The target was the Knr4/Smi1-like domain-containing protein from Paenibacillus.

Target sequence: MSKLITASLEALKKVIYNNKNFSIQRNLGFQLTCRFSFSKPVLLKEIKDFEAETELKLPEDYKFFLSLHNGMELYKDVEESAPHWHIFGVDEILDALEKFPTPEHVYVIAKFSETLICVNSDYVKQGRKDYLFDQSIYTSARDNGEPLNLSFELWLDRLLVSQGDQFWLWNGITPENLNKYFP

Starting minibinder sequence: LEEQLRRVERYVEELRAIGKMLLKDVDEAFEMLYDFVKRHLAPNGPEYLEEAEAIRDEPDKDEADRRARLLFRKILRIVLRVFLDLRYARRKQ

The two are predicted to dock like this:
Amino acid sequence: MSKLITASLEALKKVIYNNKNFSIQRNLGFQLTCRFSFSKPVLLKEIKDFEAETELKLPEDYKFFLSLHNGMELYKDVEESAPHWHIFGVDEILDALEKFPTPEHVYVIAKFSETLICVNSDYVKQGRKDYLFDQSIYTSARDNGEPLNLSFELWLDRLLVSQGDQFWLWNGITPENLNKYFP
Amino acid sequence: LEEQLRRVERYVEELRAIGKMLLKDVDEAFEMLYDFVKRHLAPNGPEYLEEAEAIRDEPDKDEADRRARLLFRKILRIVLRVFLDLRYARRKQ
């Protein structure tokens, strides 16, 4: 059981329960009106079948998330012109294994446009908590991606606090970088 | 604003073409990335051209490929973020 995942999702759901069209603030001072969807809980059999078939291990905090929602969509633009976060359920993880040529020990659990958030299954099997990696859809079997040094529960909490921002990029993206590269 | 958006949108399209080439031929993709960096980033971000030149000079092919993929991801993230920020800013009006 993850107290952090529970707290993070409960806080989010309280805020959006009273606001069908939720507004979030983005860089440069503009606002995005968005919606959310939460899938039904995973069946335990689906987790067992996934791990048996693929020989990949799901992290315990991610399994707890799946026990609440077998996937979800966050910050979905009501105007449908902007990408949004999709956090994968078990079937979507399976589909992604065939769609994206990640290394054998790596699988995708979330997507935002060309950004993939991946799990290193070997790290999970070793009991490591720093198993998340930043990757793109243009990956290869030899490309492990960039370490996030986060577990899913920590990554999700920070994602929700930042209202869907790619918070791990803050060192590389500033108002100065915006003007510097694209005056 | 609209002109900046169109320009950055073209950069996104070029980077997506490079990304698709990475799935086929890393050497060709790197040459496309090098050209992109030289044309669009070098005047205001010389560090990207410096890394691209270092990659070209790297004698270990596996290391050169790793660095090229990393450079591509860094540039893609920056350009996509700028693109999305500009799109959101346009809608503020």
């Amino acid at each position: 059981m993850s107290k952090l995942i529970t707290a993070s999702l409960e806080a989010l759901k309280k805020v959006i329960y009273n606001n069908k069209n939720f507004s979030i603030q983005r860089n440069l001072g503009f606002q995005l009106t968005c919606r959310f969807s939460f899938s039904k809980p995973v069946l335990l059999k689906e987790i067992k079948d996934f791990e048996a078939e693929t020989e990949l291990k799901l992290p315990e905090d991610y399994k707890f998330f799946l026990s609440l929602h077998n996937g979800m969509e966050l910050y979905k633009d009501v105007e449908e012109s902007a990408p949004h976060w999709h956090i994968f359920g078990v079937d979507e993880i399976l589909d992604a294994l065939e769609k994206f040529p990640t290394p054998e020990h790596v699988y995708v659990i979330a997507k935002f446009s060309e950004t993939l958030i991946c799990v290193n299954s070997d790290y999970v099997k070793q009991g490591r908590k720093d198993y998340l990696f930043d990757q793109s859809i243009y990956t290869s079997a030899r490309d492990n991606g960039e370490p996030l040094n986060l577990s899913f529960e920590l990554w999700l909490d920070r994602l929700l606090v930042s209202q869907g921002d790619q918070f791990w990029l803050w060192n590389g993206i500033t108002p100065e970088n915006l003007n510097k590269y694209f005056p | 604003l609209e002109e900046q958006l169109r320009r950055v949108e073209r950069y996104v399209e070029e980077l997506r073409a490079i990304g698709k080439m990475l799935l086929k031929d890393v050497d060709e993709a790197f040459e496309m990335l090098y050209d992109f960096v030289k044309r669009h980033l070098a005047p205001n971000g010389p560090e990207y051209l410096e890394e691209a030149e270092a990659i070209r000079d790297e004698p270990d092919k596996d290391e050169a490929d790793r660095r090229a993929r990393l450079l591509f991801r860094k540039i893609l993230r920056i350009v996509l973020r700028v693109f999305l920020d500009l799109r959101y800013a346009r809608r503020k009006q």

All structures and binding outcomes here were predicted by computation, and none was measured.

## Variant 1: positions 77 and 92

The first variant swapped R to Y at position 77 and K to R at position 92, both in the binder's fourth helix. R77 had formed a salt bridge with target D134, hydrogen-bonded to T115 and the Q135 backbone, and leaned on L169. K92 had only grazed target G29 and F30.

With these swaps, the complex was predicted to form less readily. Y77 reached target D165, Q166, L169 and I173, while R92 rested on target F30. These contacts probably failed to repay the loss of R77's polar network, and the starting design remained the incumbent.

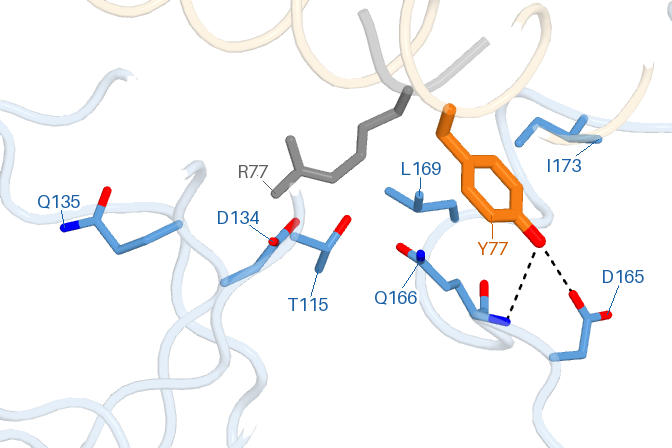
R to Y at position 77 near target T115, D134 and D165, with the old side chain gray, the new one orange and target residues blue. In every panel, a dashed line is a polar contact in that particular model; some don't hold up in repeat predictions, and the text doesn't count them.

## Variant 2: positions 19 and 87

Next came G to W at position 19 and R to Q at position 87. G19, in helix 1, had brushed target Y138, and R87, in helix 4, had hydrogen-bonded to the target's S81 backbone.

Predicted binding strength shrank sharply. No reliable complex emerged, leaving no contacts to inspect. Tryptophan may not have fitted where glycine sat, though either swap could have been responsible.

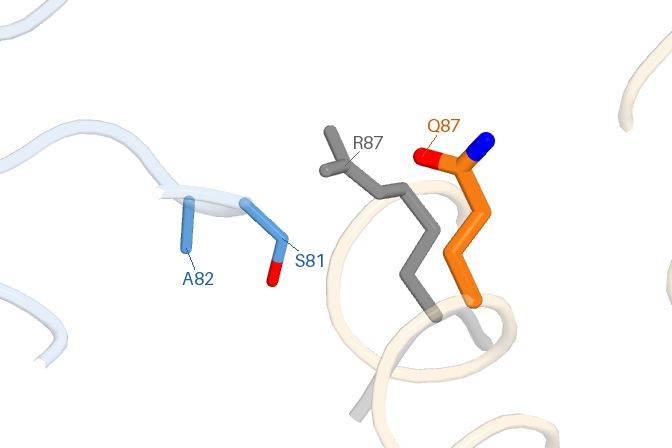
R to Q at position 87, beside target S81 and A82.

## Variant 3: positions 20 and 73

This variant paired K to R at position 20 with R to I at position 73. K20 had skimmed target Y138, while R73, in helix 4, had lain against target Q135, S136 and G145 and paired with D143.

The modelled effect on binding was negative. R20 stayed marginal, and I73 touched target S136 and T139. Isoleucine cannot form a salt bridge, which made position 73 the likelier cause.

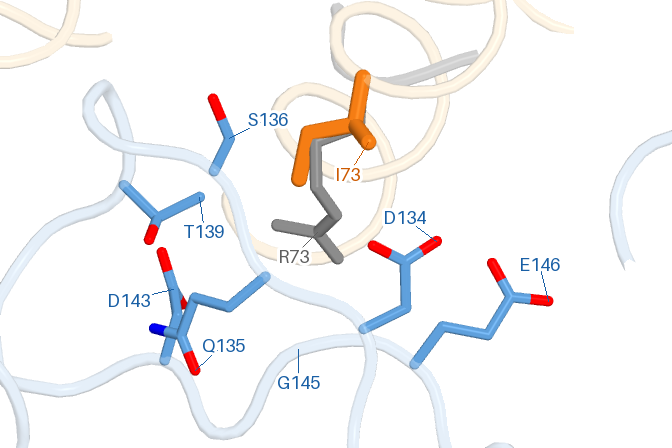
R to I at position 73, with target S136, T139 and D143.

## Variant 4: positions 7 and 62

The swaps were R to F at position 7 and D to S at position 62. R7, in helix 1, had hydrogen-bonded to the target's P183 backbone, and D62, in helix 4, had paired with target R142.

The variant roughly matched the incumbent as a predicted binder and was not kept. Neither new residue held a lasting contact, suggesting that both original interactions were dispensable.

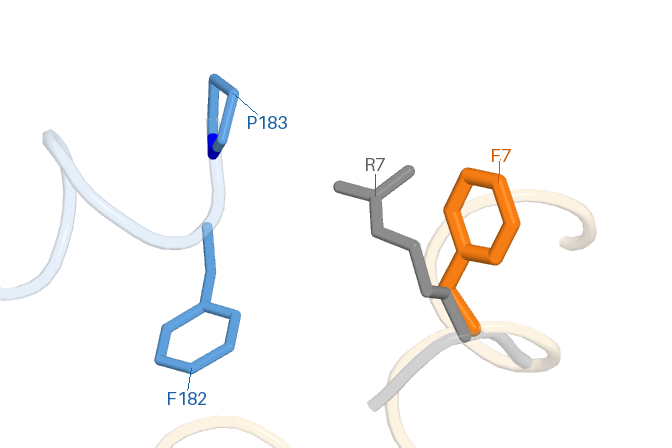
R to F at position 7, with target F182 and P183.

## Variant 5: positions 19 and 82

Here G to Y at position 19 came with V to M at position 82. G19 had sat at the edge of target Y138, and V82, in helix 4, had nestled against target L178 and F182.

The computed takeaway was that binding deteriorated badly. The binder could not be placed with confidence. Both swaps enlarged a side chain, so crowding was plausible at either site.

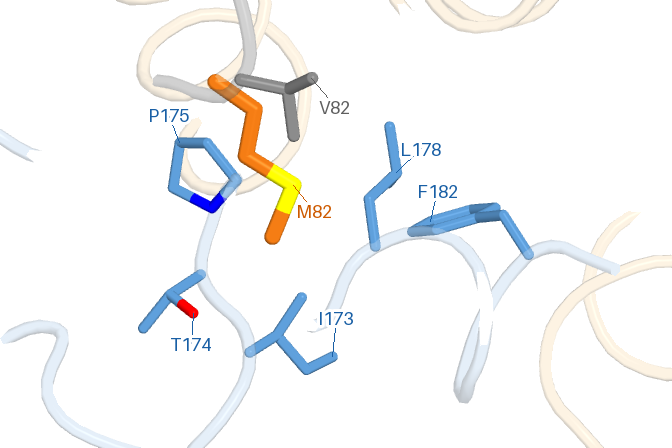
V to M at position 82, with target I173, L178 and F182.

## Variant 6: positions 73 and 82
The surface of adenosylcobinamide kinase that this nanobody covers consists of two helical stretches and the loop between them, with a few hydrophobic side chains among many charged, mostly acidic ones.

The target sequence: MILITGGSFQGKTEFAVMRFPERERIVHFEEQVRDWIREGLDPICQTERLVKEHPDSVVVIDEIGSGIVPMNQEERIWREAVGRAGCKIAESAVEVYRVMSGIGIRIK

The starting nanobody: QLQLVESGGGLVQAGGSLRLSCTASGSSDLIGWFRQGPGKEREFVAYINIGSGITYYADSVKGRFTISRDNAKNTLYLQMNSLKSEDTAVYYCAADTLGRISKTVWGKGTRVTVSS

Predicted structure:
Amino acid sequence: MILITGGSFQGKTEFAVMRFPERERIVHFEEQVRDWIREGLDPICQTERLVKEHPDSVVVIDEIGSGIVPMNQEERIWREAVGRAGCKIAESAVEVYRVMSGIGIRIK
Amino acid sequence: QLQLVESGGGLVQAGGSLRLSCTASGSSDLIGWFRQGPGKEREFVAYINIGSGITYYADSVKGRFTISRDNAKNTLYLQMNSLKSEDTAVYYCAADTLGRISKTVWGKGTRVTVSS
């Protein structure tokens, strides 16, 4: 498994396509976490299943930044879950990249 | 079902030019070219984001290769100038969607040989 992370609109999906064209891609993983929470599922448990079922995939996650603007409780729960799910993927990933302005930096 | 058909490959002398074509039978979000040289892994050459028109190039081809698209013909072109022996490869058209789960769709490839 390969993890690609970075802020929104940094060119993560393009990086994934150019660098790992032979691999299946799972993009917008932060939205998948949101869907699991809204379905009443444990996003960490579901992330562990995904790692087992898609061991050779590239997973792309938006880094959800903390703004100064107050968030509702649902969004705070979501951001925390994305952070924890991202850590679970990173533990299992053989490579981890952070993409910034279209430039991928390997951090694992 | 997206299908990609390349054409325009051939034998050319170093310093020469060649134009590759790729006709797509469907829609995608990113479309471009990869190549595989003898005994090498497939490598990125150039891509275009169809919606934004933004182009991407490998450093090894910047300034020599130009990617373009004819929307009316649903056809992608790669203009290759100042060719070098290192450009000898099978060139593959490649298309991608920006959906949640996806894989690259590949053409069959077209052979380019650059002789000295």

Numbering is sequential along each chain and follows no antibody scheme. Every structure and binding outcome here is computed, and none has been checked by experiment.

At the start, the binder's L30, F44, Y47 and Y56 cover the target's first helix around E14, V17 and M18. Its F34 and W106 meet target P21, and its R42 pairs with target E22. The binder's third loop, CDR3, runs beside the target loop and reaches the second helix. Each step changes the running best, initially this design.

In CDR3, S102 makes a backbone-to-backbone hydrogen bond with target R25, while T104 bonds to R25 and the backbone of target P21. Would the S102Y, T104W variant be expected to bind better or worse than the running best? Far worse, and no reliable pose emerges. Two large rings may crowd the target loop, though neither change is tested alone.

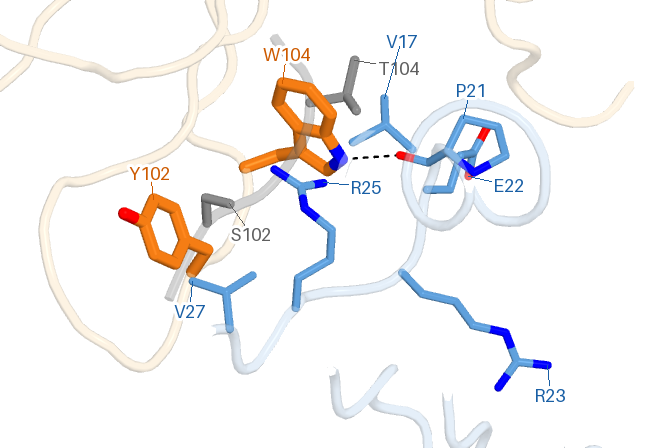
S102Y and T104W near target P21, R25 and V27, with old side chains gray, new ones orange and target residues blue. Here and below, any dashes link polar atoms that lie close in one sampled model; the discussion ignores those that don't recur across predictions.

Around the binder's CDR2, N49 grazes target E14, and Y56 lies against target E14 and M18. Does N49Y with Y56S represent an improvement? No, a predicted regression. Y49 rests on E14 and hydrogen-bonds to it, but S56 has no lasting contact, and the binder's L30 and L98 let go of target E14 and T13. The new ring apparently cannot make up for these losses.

Work item: For this exercise, set down the lines in the entries above from the one with "The swaps were" through the one with "## Variant 5: positions 19 and 82" exactly as written, without any pictures.

Solved problem:
The swaps were R to F at position 7 and D to S at position 62. R7, in helix 1, had hydrogen-bonded to the target's P183 backbone, and D62, in helix 4, had paired with target R142.

The variant roughly matched the incumbent as a predicted binder and was not kept. Neither new residue held a lasting contact, suggesting that both original interactions were dispensable.

R to F at position 7, with target F182 and P183.

## Variant 5: positions 19 and 82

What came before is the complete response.